In other words, in an interacting QFT there is typically some flexibility in how one delineates which basic fields one would like to work with. Different choices have their strengths and weaknesses.

[Btw, this answer might not be directly suitable for an "I" level thread. If so, perhaps you should tell us which QFT textbooks you've been studying.]

HTH.

 

[bhobba]

Its usually thought of as real because of Noether's theorem it carries energy and momentum which, since physicists are simple souls most would consider real. For example mass is thought of as real and since mass is a form of energy its hard not to think of it as real as well. But as has been correctly pointed out - what is real? It's a philosophical question not really important to physics, much more important to philosophy, and we do not discuss philosophy here.

 

[vanhees71]

I ask whether the electromagnetic field of an electron in QFT is a real physical field, or this is an imaginary field for computation as a virtual photons.

As soon as somebody tells you to think about what's real in physical theories, be very careful not to be confused. The notion of "reality" is a philosophical notion and thus doomed to be so unclearly defined that one can say it's not defined at all.

For a physicist something is "real", if it can be unambiguously and objectively measured.

Now the electromagnetic field is first of all a motion within classical physics dealing with macroscopic charges and currents. It's operationally defined in the above sense by the forces acting on test charges. By definition a "test charge" is a charge so small and at far enough distance from the charges and currents that are the sources of the em. field you want to measure that their influence on the sources can be neglected. Then and only then the fields (like the Coulomb field of a source charge sitting somewhere at rest) are well-defined by the force law
$$\vec{F}=q(\vec{E}+\vec{v} \times \vec{B}),$$
where $q$ is the test charge and $(\vec{E},vec{B})$ the electromagnetic field to be defined by this force on the test charge.

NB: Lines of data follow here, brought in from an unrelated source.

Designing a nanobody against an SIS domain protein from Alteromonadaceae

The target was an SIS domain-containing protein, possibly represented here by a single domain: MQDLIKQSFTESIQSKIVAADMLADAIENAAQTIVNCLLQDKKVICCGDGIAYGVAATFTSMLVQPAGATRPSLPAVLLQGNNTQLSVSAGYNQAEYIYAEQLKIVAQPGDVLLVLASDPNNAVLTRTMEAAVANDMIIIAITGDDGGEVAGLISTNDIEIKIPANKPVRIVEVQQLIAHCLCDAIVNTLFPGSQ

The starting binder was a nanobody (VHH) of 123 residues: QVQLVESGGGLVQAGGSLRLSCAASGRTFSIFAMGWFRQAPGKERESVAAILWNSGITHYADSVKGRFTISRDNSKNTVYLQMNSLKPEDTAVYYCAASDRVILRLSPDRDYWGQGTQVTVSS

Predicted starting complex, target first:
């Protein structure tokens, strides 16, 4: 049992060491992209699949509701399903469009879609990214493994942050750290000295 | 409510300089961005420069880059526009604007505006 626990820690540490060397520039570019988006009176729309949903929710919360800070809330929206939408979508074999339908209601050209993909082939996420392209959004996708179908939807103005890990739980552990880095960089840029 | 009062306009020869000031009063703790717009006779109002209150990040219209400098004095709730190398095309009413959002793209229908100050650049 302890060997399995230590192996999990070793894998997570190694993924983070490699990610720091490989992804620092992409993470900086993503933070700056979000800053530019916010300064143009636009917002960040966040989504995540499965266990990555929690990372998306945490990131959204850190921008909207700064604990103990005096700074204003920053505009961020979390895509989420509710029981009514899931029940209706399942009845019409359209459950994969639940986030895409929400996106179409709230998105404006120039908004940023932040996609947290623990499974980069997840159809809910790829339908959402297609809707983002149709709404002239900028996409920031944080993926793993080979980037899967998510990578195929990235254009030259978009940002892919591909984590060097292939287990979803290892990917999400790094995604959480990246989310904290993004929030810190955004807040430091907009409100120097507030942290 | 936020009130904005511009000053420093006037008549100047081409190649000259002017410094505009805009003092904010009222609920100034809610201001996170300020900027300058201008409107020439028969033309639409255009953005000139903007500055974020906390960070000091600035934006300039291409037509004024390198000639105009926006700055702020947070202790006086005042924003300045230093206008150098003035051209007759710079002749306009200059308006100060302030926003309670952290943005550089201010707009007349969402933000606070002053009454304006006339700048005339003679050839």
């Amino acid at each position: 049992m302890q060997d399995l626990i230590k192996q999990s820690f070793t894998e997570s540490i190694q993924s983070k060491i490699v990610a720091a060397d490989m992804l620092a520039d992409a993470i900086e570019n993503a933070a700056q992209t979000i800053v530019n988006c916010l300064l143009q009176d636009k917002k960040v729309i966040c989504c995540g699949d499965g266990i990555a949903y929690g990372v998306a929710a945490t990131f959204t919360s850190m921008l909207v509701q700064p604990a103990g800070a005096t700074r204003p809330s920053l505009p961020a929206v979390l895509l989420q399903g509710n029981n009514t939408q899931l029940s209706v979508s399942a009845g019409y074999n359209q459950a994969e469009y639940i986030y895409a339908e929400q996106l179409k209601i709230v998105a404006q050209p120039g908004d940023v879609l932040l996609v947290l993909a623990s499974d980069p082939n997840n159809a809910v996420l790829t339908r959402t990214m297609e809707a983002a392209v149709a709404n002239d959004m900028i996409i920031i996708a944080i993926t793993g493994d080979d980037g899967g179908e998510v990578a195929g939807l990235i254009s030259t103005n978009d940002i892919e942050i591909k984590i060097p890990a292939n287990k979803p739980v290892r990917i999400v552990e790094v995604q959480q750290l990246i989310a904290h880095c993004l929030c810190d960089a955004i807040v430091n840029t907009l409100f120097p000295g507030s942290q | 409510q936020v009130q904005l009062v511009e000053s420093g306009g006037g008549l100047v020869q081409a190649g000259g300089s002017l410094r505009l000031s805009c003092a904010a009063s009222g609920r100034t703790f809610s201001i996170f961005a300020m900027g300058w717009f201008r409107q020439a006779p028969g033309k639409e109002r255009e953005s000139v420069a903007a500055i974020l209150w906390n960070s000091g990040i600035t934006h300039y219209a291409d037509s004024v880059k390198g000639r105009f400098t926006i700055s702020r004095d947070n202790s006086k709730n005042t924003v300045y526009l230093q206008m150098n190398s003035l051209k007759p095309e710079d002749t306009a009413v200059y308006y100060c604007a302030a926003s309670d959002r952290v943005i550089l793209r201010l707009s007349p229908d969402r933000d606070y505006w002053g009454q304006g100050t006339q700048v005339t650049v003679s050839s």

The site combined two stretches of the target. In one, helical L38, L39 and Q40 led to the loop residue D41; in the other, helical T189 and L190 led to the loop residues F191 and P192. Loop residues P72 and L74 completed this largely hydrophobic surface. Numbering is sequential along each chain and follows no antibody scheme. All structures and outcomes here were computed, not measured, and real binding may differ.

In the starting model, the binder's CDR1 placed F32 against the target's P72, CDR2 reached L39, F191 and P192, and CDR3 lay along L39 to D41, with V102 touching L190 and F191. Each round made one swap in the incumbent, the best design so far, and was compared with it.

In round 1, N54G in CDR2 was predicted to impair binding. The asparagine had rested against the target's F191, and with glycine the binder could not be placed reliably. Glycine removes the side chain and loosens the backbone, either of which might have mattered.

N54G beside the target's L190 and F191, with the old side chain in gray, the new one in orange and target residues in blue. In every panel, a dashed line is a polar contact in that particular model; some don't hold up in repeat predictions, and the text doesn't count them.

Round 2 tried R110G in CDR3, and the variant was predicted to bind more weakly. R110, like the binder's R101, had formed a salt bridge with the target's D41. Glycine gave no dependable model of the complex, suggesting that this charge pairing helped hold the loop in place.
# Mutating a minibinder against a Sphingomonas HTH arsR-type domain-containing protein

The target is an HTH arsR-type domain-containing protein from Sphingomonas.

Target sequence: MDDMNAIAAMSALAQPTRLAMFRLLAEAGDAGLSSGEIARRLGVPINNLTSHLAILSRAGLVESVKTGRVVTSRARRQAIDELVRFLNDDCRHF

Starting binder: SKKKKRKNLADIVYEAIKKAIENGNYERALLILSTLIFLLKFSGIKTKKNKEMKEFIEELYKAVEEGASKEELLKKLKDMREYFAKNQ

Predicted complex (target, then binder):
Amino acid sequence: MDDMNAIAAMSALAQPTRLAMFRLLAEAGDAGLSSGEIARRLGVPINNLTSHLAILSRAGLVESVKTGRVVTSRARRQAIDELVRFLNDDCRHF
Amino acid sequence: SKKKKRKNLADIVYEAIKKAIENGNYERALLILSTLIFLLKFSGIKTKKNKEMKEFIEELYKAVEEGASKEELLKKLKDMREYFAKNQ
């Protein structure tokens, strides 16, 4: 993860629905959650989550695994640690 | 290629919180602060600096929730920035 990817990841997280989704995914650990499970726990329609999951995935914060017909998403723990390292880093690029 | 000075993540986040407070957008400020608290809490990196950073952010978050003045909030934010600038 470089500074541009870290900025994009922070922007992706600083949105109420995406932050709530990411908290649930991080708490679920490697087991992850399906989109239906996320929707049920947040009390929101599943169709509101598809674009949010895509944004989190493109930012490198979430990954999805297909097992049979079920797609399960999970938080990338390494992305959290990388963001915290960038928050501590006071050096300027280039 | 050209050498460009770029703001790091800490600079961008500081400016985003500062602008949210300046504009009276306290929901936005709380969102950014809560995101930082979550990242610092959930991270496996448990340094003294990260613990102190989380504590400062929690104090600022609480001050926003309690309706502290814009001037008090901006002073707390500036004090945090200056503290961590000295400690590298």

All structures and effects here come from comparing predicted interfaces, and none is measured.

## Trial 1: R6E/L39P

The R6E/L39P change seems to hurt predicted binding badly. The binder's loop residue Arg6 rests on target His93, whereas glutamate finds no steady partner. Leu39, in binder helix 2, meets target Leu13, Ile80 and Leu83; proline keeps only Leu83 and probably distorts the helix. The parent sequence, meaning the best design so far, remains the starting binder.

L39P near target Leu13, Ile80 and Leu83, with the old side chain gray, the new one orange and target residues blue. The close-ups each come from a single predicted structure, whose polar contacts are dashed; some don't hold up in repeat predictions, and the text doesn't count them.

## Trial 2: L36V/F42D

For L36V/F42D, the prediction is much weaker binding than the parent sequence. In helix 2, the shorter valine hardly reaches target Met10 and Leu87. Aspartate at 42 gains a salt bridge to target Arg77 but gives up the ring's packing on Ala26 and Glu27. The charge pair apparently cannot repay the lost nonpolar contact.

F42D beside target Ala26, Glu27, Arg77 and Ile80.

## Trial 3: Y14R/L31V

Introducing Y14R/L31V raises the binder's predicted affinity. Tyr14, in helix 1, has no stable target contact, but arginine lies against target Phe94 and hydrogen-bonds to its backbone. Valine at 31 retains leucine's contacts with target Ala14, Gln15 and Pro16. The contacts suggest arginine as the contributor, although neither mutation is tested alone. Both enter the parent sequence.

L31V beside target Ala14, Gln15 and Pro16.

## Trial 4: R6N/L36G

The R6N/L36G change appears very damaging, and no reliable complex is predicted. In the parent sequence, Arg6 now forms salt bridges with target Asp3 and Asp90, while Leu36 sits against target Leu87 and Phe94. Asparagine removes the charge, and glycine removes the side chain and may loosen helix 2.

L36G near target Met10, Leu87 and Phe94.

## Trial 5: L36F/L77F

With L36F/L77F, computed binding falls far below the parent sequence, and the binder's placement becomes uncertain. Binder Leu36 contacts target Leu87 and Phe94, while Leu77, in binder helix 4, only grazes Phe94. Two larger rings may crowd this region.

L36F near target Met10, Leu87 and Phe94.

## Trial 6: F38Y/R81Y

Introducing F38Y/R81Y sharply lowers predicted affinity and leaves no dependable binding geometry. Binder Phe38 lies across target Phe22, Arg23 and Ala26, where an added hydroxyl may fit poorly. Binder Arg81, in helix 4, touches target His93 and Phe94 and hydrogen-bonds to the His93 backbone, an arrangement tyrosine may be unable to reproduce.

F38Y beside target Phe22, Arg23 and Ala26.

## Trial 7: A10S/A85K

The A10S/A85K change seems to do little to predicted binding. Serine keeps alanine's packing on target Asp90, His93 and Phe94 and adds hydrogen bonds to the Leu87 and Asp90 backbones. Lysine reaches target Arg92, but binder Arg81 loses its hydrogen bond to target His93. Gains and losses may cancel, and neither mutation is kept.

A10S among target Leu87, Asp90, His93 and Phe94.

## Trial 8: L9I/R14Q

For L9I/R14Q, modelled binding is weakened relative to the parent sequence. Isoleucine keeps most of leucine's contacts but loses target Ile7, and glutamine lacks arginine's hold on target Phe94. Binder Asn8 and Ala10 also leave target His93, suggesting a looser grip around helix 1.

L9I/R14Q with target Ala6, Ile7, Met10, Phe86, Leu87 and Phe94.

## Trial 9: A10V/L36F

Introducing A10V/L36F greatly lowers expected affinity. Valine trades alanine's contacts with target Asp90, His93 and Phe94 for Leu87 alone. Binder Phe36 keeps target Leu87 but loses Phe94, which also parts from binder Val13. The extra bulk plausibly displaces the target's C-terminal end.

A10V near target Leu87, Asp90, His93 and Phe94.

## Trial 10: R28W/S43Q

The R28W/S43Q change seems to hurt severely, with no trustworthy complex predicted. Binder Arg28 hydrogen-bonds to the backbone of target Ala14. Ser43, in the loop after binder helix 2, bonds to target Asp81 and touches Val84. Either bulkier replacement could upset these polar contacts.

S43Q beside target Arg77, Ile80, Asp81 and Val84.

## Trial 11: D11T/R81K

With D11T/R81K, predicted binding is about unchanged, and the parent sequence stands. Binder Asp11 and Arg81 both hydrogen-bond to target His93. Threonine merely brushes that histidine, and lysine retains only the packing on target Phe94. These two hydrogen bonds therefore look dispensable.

Now if you have an electron, it's impossible to define the electromagnetic field caused by it as a source since there's nothing with a charge much smaller than the charge of the electron you can use as a test charge, i.e., there's no way to measure the electromagnetic field of a single electron without disturbing the very electromagnetic field you want to measure, and that's why the electromagnetic field is not so easy to define as a direct observable in Quantum Electrodynamics.

What is well-defined in QED are (a) S-matrix elements describing measurable quantities like cross sections of scattering events like elastic electron-electron scattering or Compton scattering or annihilation of an electron and a positron, the creation of one or more additional photon in scattering of charged particles (bremsstrahlung), etc. etc. or (b) certain correlation functions in the case of relativistic many-body QFT as in quantum optics. When dealing with single photons you can derive the probability with which they are detected running through some optical devices etc. But also there it's hard to conceive how to define the "electromagnetic field" as such. On the other hand, if you use a laser, the emitted light is well described by a classical electromagnetic field. Quantum-field-theoretically it's a socalled "coherent state", which has no well-defined photon number but is a superposition of states of all photon numbers.